Каролино выпил. И даже не закашлялся.
– А ты чего нахохлился? – обратилась она к другому парню, который скромно сидел за своим столом и тоже смотрел, но иначе, не так, как другие.
– Да с ним каши не сваришь, – объяснил матери Этторино, только теперь постигая весь размах мести и после трех-четырех глотков анисового ликера, сдобренного анфетамином, оценив ее по достоинству. – Он у нас голубенький, как незабудка! – Этторино тихо засмеялся, не глядя ни на Фьорелло Грасси, ни на мать, потому что даже он, первый ее помощник, мог смотреть только на молодую преподавательницу и на очередного ее мучителя – Бенито Росси, юного, но жестокого подростка, наконец нашедшего применение своей жестокости.
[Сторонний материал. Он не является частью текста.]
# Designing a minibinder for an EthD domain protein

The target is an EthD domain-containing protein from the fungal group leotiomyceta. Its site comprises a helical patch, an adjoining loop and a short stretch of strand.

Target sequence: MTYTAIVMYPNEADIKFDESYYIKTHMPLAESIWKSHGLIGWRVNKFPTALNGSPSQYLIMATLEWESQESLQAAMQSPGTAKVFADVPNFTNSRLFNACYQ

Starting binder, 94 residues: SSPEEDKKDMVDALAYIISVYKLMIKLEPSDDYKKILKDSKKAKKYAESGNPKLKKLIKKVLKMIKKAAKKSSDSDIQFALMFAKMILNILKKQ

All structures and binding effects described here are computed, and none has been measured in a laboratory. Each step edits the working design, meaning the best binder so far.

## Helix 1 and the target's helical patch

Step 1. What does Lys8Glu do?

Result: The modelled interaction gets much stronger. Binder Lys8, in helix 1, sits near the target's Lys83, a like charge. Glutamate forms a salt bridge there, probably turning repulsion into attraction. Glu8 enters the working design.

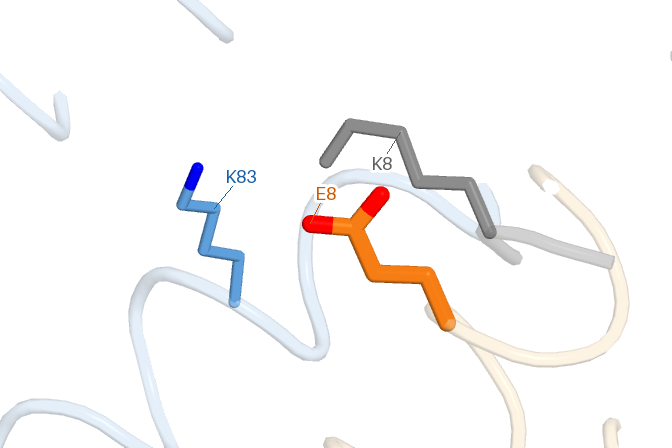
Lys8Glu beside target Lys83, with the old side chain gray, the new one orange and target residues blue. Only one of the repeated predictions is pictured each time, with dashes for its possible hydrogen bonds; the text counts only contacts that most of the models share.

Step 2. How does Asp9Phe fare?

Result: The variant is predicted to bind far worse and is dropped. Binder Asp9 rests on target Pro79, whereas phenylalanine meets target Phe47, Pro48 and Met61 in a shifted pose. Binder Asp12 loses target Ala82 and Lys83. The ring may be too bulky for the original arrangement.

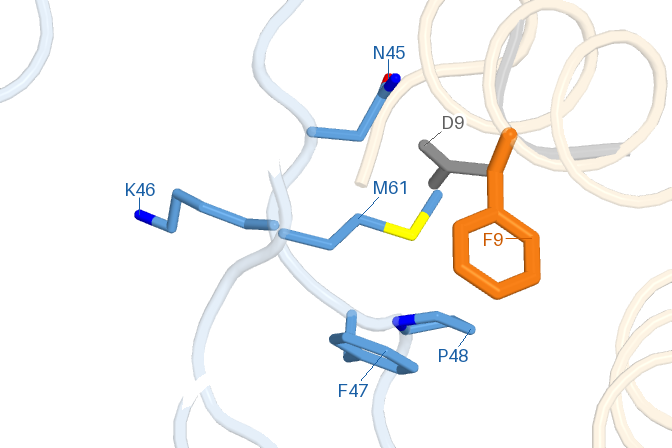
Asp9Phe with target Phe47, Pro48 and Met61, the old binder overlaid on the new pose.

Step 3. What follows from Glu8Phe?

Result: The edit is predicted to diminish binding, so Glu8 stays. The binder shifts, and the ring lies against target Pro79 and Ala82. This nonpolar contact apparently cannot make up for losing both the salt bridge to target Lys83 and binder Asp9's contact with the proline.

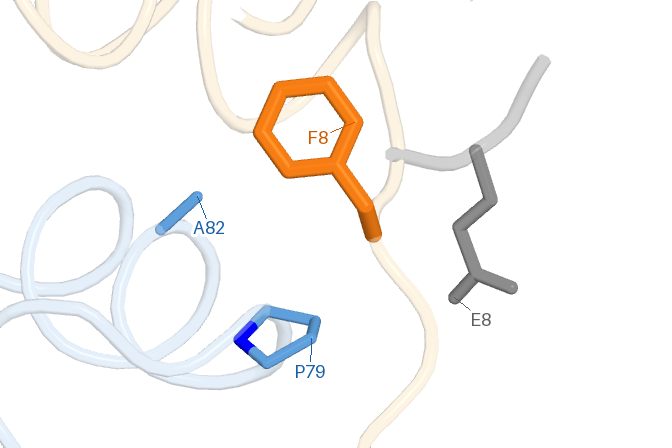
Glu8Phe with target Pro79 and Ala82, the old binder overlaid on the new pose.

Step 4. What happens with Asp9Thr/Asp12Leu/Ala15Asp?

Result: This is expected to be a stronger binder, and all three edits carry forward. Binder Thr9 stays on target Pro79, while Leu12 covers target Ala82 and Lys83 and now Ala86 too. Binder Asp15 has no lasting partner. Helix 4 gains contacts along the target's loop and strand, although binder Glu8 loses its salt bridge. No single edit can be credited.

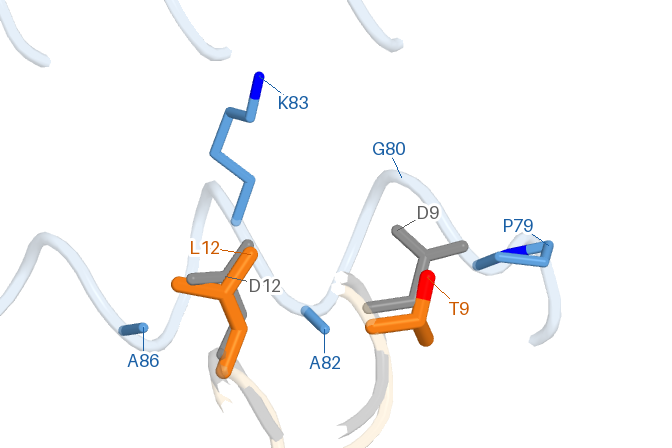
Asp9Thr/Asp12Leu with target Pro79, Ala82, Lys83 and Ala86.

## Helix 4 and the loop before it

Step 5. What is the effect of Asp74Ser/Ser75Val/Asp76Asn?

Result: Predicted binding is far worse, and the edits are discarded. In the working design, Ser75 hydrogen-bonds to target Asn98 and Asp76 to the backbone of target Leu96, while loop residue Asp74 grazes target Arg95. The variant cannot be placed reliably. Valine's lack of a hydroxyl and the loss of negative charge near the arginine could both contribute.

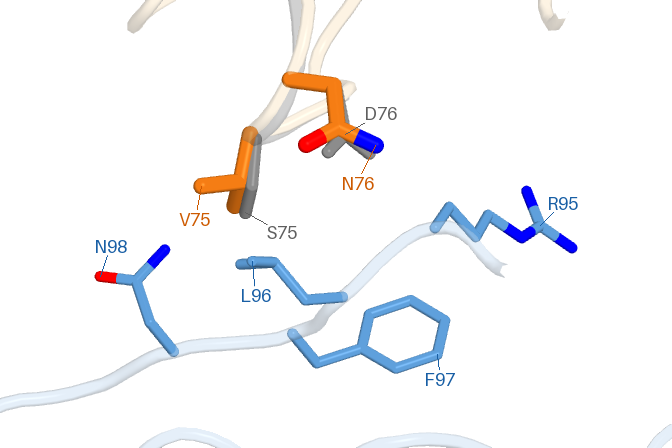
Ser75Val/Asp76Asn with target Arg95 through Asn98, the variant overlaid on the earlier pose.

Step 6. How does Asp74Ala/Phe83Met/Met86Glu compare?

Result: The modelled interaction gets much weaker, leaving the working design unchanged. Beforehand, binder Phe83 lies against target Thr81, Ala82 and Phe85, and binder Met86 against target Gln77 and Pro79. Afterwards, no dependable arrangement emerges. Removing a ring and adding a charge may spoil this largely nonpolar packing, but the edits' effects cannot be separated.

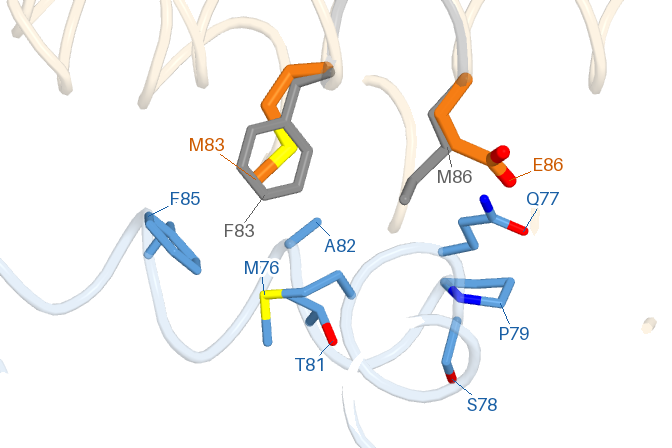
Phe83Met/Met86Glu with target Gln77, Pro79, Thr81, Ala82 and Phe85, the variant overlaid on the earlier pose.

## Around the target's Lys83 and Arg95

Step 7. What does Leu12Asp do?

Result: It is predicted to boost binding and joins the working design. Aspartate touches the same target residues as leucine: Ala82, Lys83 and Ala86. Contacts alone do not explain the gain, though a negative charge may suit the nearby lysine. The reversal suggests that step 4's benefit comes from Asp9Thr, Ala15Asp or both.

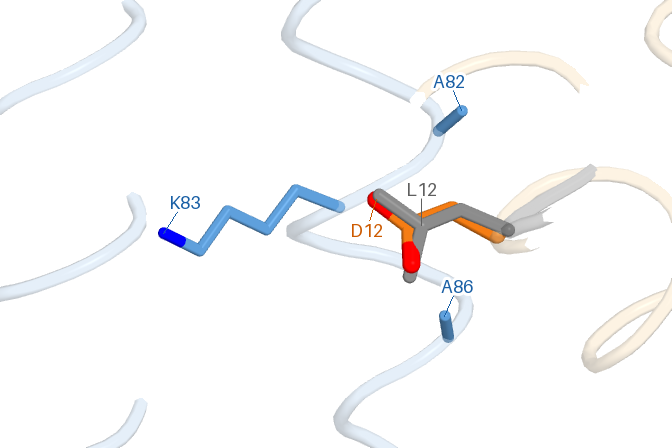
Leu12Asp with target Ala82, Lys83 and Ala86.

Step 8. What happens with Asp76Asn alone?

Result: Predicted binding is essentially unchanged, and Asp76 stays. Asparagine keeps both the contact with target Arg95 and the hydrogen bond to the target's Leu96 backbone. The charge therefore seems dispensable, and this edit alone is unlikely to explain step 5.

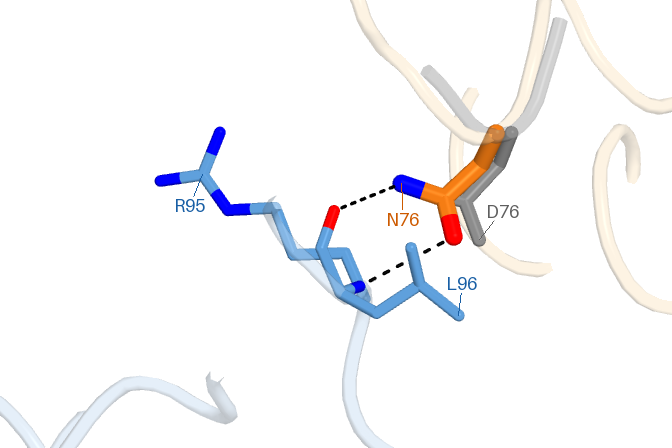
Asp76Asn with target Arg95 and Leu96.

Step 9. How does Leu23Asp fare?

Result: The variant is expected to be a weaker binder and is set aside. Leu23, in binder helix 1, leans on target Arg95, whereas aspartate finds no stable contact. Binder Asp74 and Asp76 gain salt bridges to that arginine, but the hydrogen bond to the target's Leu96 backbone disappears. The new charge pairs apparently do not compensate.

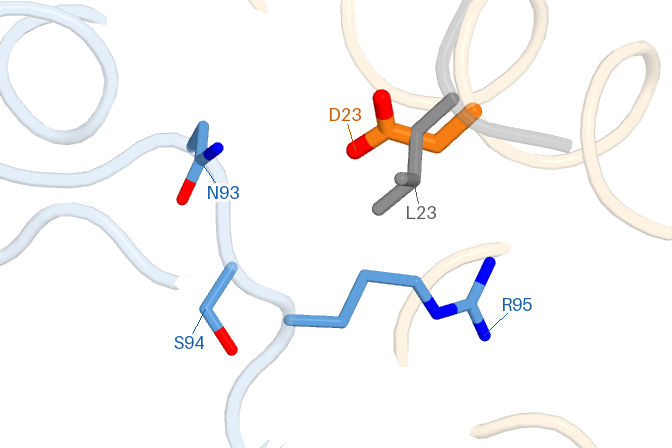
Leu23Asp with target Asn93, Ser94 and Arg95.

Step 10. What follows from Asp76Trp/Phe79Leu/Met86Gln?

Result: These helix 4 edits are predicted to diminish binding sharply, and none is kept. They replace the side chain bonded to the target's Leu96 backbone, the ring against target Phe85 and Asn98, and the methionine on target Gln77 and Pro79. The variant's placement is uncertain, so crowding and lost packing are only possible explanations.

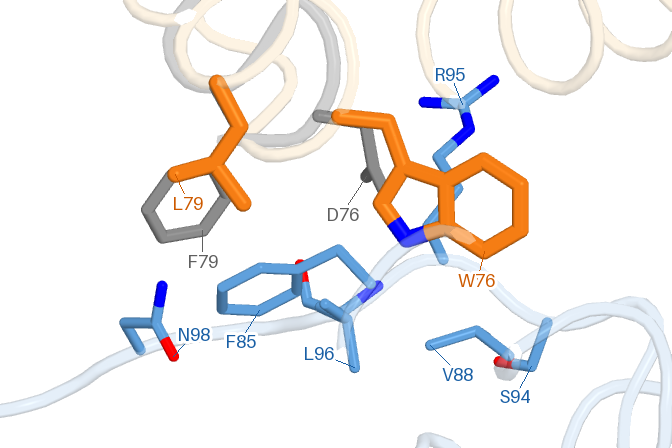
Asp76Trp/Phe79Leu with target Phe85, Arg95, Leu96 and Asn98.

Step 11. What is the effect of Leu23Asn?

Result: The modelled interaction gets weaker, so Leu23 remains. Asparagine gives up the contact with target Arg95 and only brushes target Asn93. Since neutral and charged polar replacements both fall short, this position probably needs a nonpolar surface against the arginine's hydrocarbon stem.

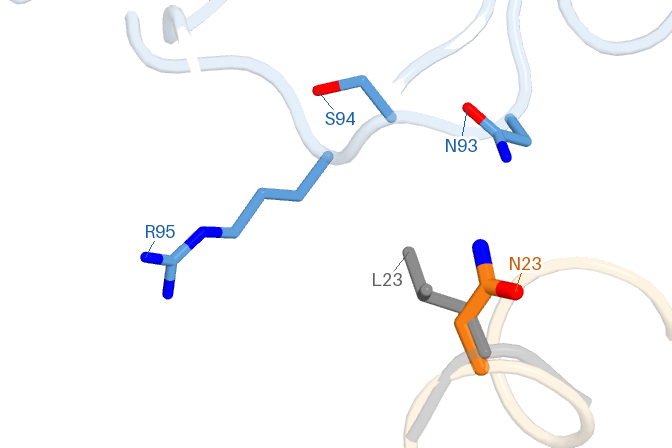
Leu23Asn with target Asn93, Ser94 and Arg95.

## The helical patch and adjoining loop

– Ну и что, голубому тоже не грех выпить, – возразила мать и протянула Фьорелло бутылку.
Фьорелло не имел ничего общего с другими, даже отдаленно: у него не было родителей воров и проституток, и сам он был не вор, не пьяница, не сифилитик и в колонии ни разу не сидел. Единственный (и безвинный) его порок состоял в том, что он был женщиной в мужском обличье. Это доставляло ему кое-какие неприятности с полицией, но преступником он не был.
– Синьора тебя угощает, неприлично отказываться. – Назвав свою мать «синьорой», Этторино ухмыльнулся от явного несоответствия этого термина, затем схватил Фьорелло за ухо и насильно заставил подняться. – Ну давай, голубок, пей!
Всем известно, что педерасты дико боятся физического насилия, боялся его и Фьорелло. Он послушно взял бутылку и отпил, судорожно закашлялся, но, несмотря на это, Этторино заставил его еще глотнуть.
– Пейте, ребятишки, не тушуйтесь!
Страшный призрак в черных очках и темно-синем пальто кружил с бутылкой посреди этой отвратительной оргии, превращая человеческие существа, и без того близкие к животным, в еще больших зверей.